Heparin can be given intravenously or sub-cutaneously, but not by mouth. Heparin is sometimes used to reduce acute stroke damage or stroke risk in hospitalized patients. In addition, heparin may be used in hospitalized stroke patients to reduce the risk of blood clots forming in leg veins.

Warfarin (Coumadin® and others)

Warfarin is an anticoagulant drug (“blood thinner”) which is taken by mouth. Daily use of warfarin can reduce the risk of stroke in certain patients. For example, many patients with atrial fibrillation (an irregular heartbeat) should be prescribed warfarin. Use of warfarin requires careful monitoring, and you should closely follow your doctor’s recommendations, including regular blood tests. Let your doctor know if you’re taking any other medications.

Your doctor will start you on a low dose of Coumadin® and will have you see him or someone else to check your blood weekly. You want your blood levels to be within a certain range. The doctor wants you to be right in the middle, so you will have your blood drawn and the doctor will increase or decrease your dose based on the blood values and where he or she wants you to be.

Patients receiving Coumadin® also need to be very careful about their diet and activities to prevent problems while taking the medication. The levels of the drug in the body can be affected by the amount of vitamin K in your diet. Foods high in vitamin K include leafy green vegetables, green teas, as well as pork and beef liver. Patients should avoid large amounts of alfalfa, broccoli, asparagus, brussels sprouts, cauliflower, cabbage, kale, spinach, watercress, lettuce and turnip greens. You can still eat these foods, but eat the same amount regularly. For example, don’t eat a plateful of turnips every day for a week and then decide to stop eating them the next week. Large changes in the amount you eat can cause problems with your treatment.
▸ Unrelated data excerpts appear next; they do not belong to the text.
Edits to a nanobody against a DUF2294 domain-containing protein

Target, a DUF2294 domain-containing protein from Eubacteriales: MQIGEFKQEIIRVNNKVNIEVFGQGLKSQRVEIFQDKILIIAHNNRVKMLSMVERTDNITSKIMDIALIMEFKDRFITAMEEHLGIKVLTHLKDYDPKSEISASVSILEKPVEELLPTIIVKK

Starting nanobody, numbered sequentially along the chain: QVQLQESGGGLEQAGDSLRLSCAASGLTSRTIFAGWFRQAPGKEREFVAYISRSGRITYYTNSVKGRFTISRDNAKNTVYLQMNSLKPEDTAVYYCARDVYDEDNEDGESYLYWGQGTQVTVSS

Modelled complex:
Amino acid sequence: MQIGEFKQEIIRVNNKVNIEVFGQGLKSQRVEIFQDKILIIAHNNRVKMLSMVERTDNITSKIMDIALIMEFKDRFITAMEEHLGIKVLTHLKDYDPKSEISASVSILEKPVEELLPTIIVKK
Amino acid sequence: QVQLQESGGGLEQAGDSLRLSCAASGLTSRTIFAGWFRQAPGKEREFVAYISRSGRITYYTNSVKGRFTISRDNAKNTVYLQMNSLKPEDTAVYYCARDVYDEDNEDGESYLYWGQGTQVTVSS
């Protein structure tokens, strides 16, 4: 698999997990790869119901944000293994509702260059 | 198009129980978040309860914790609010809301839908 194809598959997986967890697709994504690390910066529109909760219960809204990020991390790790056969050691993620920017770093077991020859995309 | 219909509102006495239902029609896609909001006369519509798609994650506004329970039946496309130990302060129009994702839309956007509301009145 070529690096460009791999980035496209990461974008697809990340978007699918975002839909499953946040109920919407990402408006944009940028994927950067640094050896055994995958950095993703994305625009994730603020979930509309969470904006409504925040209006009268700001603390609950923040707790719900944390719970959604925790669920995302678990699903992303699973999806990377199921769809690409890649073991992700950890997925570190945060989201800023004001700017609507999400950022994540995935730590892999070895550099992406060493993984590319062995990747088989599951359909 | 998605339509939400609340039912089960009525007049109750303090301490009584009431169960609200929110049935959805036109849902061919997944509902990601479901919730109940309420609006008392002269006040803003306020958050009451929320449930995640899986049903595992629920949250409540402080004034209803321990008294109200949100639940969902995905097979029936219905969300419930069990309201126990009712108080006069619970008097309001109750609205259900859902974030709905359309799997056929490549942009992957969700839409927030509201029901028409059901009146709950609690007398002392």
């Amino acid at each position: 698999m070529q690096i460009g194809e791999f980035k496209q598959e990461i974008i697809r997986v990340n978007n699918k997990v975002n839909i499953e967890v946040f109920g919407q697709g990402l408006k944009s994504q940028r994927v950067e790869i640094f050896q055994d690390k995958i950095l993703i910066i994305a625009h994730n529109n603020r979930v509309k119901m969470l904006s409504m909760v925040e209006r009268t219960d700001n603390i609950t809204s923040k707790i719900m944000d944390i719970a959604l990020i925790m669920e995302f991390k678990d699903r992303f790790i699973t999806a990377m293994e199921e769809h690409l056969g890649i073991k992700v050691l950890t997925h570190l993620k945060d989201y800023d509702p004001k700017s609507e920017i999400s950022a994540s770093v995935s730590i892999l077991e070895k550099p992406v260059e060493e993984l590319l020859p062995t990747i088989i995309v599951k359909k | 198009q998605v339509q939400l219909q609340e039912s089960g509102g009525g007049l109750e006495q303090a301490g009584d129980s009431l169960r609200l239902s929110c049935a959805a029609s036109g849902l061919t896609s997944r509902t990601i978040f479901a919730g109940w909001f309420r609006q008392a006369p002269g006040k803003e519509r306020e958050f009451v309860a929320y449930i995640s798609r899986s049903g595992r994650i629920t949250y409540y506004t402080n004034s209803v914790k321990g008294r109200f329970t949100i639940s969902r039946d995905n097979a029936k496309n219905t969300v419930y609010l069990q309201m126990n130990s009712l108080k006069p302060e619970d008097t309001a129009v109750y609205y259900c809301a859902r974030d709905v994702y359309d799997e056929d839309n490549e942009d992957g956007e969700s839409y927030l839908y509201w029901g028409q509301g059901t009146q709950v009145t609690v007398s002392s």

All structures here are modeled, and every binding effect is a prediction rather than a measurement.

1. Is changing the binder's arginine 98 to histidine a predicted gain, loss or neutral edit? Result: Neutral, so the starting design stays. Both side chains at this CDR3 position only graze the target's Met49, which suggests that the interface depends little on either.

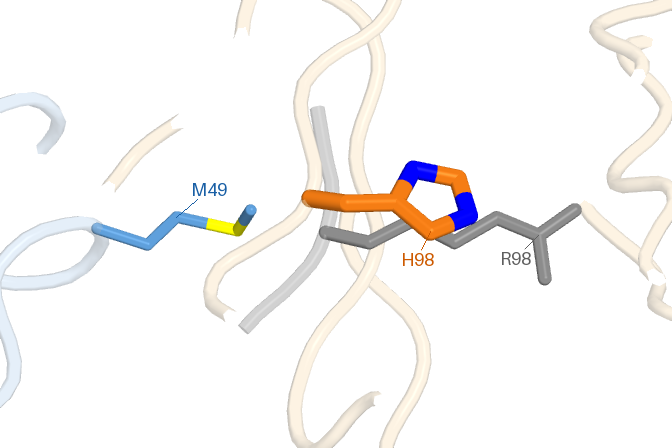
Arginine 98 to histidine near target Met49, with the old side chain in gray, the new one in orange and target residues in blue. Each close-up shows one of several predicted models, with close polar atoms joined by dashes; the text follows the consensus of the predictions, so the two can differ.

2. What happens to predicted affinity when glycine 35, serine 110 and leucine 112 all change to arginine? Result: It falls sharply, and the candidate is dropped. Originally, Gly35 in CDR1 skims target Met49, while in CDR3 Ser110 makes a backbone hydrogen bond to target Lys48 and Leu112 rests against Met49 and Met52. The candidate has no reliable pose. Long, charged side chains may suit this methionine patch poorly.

Also, since Coumadin® is a fairly strong blood thinner, you have a chance of bleeding more than usual with common cuts, scrapes and falls. Use caution walking and with activities that place you at risk to fall or get hurt. Be careful while shaving, because a common cut may take longer to stop bleeding. Watch for blood in the urine, in the stools, or around the gums when eating and brushing teeth; bleeding from the nose; or bruising easily. If you notice abnormal or excessive bleeding, let your pharmacist and doctor know, and talk with them before you change or take any new medicines. Lastly, get an identification bracelet or necklace to let people, doctors and dentist know you are taking Coumadin®.